Такие времена, когда движения вперед набирают силу, а затем отступают, охранительные партии защищаются, а затем торжествуют, и те и другие сожалеют об окончании военных действий, весьма пригодны для разговоров, пусть странных и уклончивых, о страхе. Обратимся ли мы к французской революции и последовавшей за ней волне реакции, к дерзкому «Новому курсу», впоследствии подавленному маккартизмом, или о возрождении правых, сведшем на нет достижения движений шестидесятых годов, в каждом случае перед нами предстанет история долгого цикла — активность радикалов и спячка консерваторов. И этот цикл проходит по весьма жесткому сценарию. Принадлежавшие в прошлом к партии движения люди оказываются свидетелями политического умиротворения, неподвижности в общественной сфере, массового ухода в частную жизнь и приходят к заключению, что их прежняя партия напрасно лишила граждан благ, которые предоставлял старый режим, и внушила им гнетущее чувство изоляции и безнадежности. Рассчитывая защитить общество от описанной Токвилем тревоги, эти критики начинают ратовать за возрождение объединяющих институтов. Они не становятся примитивными реакционерами; они стоят за умеренный либерализм, тот, который призывает не столько к повороту законодателя к защите прав или равенства, сколько за укрепление общества во имя уязвимой личности.
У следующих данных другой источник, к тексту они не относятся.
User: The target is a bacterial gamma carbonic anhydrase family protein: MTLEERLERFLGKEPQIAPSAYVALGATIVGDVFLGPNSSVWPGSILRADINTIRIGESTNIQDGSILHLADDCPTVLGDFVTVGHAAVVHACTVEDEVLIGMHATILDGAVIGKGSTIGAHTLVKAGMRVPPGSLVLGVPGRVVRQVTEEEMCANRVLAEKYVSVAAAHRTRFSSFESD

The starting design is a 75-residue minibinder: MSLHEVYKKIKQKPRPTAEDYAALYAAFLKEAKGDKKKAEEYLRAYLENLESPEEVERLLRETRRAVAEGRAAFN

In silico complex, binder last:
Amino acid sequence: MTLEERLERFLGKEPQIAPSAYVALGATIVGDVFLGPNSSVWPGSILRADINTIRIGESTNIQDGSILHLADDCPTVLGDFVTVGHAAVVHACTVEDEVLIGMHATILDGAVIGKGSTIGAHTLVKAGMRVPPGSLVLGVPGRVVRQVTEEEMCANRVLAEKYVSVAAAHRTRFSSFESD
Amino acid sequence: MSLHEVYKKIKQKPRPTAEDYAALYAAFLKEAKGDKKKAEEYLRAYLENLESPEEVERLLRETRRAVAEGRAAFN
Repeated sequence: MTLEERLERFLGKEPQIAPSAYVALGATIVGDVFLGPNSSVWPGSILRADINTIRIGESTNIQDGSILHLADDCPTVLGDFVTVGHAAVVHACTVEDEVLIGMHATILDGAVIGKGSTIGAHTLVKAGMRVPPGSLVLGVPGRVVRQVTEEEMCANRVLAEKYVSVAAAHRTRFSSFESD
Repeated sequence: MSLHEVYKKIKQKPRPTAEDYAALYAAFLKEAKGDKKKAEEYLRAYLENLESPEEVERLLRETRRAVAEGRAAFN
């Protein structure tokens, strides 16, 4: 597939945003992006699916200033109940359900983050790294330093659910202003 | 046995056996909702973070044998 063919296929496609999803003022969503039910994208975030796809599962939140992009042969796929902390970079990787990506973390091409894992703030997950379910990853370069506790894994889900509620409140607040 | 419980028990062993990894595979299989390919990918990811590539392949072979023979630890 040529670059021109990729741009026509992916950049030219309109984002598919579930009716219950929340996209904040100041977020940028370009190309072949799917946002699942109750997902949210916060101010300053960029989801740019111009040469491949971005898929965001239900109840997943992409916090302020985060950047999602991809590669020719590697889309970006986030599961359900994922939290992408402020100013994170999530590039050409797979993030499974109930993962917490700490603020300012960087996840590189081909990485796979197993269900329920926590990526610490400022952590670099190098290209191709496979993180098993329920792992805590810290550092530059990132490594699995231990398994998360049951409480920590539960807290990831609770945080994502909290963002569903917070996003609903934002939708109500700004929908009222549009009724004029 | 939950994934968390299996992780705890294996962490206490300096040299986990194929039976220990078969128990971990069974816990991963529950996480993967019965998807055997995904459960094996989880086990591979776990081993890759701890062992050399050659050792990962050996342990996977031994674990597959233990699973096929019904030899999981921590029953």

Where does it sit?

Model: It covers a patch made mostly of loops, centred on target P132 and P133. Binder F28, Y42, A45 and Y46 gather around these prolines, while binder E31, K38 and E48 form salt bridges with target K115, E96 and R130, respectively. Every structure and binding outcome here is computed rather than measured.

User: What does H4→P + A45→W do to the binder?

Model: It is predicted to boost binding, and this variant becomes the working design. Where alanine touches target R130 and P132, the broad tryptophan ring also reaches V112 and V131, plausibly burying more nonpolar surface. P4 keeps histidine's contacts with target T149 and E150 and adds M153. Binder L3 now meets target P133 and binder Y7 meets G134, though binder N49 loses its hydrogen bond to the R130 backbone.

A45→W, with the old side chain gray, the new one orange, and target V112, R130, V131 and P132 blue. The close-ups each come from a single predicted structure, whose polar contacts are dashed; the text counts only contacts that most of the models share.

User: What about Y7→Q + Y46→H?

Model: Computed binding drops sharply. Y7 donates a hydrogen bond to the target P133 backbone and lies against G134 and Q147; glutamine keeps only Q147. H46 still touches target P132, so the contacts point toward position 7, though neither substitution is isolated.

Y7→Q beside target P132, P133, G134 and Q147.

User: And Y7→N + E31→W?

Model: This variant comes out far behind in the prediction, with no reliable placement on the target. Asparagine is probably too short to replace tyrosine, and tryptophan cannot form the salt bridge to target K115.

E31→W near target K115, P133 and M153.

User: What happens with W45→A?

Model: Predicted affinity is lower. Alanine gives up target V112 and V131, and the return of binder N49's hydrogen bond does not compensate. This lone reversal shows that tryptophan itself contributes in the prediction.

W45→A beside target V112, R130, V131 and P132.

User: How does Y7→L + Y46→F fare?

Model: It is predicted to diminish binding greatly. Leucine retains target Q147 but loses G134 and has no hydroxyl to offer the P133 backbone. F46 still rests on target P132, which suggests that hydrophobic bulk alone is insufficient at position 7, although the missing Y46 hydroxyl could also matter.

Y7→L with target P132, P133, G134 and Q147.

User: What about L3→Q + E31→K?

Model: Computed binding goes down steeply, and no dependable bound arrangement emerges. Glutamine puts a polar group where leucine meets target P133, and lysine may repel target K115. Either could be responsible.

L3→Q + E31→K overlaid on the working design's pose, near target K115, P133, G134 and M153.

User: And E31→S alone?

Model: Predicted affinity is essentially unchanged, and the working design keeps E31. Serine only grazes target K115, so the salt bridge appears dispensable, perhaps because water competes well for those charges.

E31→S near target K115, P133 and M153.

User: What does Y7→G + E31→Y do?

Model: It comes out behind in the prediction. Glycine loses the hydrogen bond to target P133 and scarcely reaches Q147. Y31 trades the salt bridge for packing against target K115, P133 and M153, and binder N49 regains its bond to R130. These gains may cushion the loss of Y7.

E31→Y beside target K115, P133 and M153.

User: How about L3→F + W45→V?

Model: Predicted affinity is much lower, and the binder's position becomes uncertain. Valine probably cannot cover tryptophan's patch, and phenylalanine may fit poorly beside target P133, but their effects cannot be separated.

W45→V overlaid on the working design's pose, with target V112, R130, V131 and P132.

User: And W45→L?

Однако в той степени, в какой этому либерализму тревоги сопутствует успех, он открывает перед интеллектуалами и элитами обширные запасы нерастраченной политической энергии. Публицистам и общественным деятелям, которые некогда выступали за радикальные реформы в обществе, теперь мало что остается, разве что вставать на защиту местных сообществ и гражданских институтов. Они требуют более воинственного противника либерализму устрашения, который призван дополнять либерализм тревоги, так как при его помощи они могут использовать излишки своих политических ресурсов. Поэтому они перенацеливают свои орудия протеста, которые ранее были направлены против несправедливости внутри страны, на тиранические режимы в далеких странах. Памятуя об удовлетворении Токвиля имперскими амбициями европейских стран, они стремятся распространить за рубежом идеи Просвещения, которые не могут защитить дома.